Will Obama Free Imprisoned Legal Marijuana Distributors?

A memo from Deputy Attorney General James M. Cole indicates the Obama administration's Department of Justice is halting the raids and arrests on legal marijuana sales under certain conditions, and even in states such as Colorado and Washington that have legalized it for recreational use. The question is will it make a difference in the federal government’s relentless assault on commercial marijuana operations?

According to a June report from California NORML, "over 335 defendants have been charged with federal crimes related to medical marijuana in states with medical marijuana laws." Despite Barack Obama's promises of prosecutorial restraint in this area, "153 medical marijuana cases have been brought in the 4¼ years of the Obama administration, nearly as many as under the 8 years of the Bush administration (163)." In other words, Obama is averaging 36 medical marijuana prosecutions a year, compared to 20 a year under his predecessor. And although Attorney General Eric Holder has repeatedly claimed the Justice Department is not targeting suppliers who comply with state law."

The Department of Justice has targeted facilities that were in full compliance with local laws and regulations.

Legal Marijuana Enforcement Policies

The Department of Justice has stated in the memo that the size and profitability of a legal marijuana retailer or operation should not affect enforcement priorities, “...in exercising prosecutorial discretion, prosecutors should not consider the size or commercial nature of a marijuana operation alone as a proxy for assessing whether marijuana trafficking implicates the Department's enforcement priorities….”
The "enforcement priorities" are:

What about the hundreds of medical marijuana users and distributors that the Obama administration has already prosecuted and imprisoned? There are people imprisoned who did not threaten any of the “enforcement policies.”
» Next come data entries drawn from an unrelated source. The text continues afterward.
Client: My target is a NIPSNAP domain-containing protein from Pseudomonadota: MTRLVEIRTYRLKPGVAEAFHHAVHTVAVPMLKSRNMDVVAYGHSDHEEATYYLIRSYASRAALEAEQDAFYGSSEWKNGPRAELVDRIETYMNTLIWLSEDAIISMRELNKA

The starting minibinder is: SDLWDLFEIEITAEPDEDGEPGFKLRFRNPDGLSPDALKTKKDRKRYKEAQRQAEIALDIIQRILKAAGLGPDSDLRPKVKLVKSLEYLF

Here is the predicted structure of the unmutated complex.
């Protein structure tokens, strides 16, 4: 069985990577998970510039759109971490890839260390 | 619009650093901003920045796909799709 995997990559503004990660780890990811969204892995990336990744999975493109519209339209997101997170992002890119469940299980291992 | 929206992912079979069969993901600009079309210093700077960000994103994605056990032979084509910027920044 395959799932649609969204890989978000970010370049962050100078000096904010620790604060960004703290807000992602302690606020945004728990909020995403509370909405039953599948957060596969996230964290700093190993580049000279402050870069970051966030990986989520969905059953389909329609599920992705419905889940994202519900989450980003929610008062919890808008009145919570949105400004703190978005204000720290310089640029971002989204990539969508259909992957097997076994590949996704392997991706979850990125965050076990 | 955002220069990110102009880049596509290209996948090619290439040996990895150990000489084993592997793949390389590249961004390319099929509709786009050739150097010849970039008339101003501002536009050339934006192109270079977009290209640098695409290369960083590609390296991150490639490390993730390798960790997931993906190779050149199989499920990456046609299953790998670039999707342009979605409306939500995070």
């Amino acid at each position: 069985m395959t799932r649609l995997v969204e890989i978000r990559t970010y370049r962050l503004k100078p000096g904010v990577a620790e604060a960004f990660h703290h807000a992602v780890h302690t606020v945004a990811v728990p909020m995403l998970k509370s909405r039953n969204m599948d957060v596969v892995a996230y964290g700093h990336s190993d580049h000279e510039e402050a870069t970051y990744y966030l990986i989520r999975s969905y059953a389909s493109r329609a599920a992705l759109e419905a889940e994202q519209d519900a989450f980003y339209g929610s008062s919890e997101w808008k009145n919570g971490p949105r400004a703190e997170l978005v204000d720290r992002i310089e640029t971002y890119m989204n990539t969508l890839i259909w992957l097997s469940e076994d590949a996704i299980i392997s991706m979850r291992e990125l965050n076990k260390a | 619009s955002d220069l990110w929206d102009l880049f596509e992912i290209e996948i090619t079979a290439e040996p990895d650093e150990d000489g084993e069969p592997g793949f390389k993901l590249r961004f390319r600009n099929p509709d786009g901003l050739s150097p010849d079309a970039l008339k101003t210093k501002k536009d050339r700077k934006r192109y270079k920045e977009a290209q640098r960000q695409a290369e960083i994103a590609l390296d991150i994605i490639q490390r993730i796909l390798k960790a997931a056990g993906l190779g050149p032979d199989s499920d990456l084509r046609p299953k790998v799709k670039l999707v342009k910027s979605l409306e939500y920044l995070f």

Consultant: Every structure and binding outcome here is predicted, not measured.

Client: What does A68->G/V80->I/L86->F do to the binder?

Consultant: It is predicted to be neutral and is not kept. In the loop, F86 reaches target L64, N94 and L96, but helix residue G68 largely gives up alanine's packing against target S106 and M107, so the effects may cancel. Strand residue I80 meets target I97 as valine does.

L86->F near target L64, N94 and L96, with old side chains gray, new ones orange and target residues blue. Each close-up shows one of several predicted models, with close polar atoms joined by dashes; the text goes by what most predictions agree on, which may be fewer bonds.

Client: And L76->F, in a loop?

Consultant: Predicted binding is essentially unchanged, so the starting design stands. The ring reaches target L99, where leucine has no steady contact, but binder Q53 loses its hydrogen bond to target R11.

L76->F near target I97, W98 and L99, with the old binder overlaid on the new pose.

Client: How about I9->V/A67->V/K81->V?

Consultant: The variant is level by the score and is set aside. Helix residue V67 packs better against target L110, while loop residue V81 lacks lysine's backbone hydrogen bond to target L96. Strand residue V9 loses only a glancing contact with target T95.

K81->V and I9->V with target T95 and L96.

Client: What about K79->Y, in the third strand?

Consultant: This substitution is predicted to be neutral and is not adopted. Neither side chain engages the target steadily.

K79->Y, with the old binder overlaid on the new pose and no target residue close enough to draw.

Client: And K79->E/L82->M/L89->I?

Legal Marijuana Operations Up In Smoke

There’s no better example than medical marijuana dispensary operator Aaron Sandusky. He ran three successful dispensaries. He complied with California state law, paid his taxes, and cooperated with law enforcement, including the FBI. Nonetheless, he was raided multiple times. Sandusky continued to operate his cannabis business thinking that the Constitution gave Californians the opportunity to enact their own laws. He’s in a Texas federal prison (the California prisons are overcrowded) only months into a 10-year sentence. He did not sell to minors, run guns, cause violence, sell heroin, or fund a cartel. He's in prison because of the size and profitability of his medical marijuana operation.
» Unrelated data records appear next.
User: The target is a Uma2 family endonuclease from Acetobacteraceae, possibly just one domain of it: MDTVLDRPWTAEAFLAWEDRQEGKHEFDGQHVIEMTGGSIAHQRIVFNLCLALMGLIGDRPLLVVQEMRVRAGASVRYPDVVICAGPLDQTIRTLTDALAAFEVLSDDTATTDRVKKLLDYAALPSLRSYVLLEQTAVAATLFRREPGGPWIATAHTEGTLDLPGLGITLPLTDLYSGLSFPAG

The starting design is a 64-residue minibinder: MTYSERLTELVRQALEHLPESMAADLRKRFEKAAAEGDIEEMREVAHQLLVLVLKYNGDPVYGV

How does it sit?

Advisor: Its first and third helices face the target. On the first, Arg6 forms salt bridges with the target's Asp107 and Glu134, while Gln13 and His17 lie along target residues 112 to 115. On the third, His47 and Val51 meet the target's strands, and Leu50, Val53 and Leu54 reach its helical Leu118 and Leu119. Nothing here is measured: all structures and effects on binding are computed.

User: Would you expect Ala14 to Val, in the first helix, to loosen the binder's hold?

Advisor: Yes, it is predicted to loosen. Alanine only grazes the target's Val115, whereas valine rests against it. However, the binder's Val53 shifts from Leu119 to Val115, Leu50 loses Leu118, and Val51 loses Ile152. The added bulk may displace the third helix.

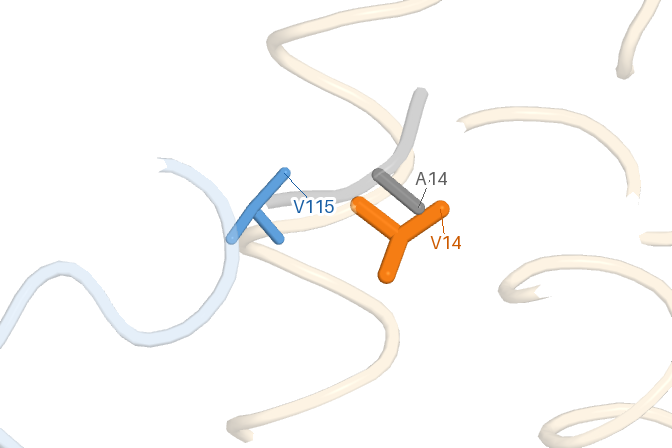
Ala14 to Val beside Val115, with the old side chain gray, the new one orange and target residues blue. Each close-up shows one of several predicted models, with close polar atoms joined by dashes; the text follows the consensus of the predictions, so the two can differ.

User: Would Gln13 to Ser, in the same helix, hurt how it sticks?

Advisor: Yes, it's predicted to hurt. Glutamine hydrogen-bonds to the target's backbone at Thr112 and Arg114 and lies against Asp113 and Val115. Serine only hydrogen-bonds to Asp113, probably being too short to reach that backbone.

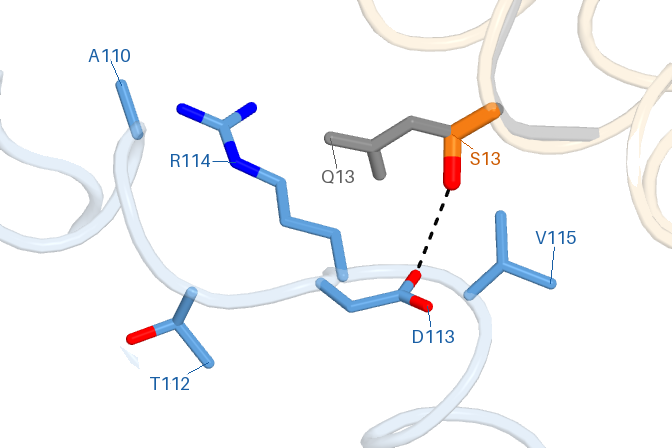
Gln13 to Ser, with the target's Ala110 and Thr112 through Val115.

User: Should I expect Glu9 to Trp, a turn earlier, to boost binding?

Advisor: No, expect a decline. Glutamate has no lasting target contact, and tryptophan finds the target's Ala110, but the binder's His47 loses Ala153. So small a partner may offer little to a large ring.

Protesters gathered in downtown Berkeley, California on a May afternoon to fight federal action against one of the country’s oldest and well-respected medical marijuana dispensaries, Berkeley Patients Group (BPG), according to Berkeleyside. BPG had received a letter from U.S. Attorney Melinda Haag last year, claiming its location broke state law because it was within 1,000 feet of a school. The dispensary moved its location. It was then served with a lawsuit by Haag that attempted to seize the property and close the business although it did not specify state laws that were broken. The city joined BPG’s claim to fight Haag’s forfeiture action suit, claiming that the closure of BPG will harm the city because it means the loss of hundreds of thousands of dollars in tax revenue and will result in more illegal street sales of marijuana.The city can join BPG’s fight because the forfeiture law “allows a process for other parties who have an interest in the property to file a claim.”

In July, NBC News reported that federal agents raided several medical marijuana dispensaries in Washington — a state which decriminalized the drug last year. The U.S. Drug Enforcement Administration's Seattle office confirmed in a brief statement that "several search warrants were executed involving marijuana storefronts" in the Puget Sound region around Seattle.

It would seem the stated enemy in many of the prosecuted cases is profit. Whoever is coordinating the efforts from the federal level is clearly unsettled by the increasing acceptance of a legal and regulated marijuana trade and what it means for the drug war bureaucracy that employs them.

Whether or not Deputy Attorney General Cole’s memo will make a difference in federal action against legal marijuana business remains to be seen. The memo can be retracted or revised at any moment. Legal marijuana businesses can only hold their breath and see what happens next.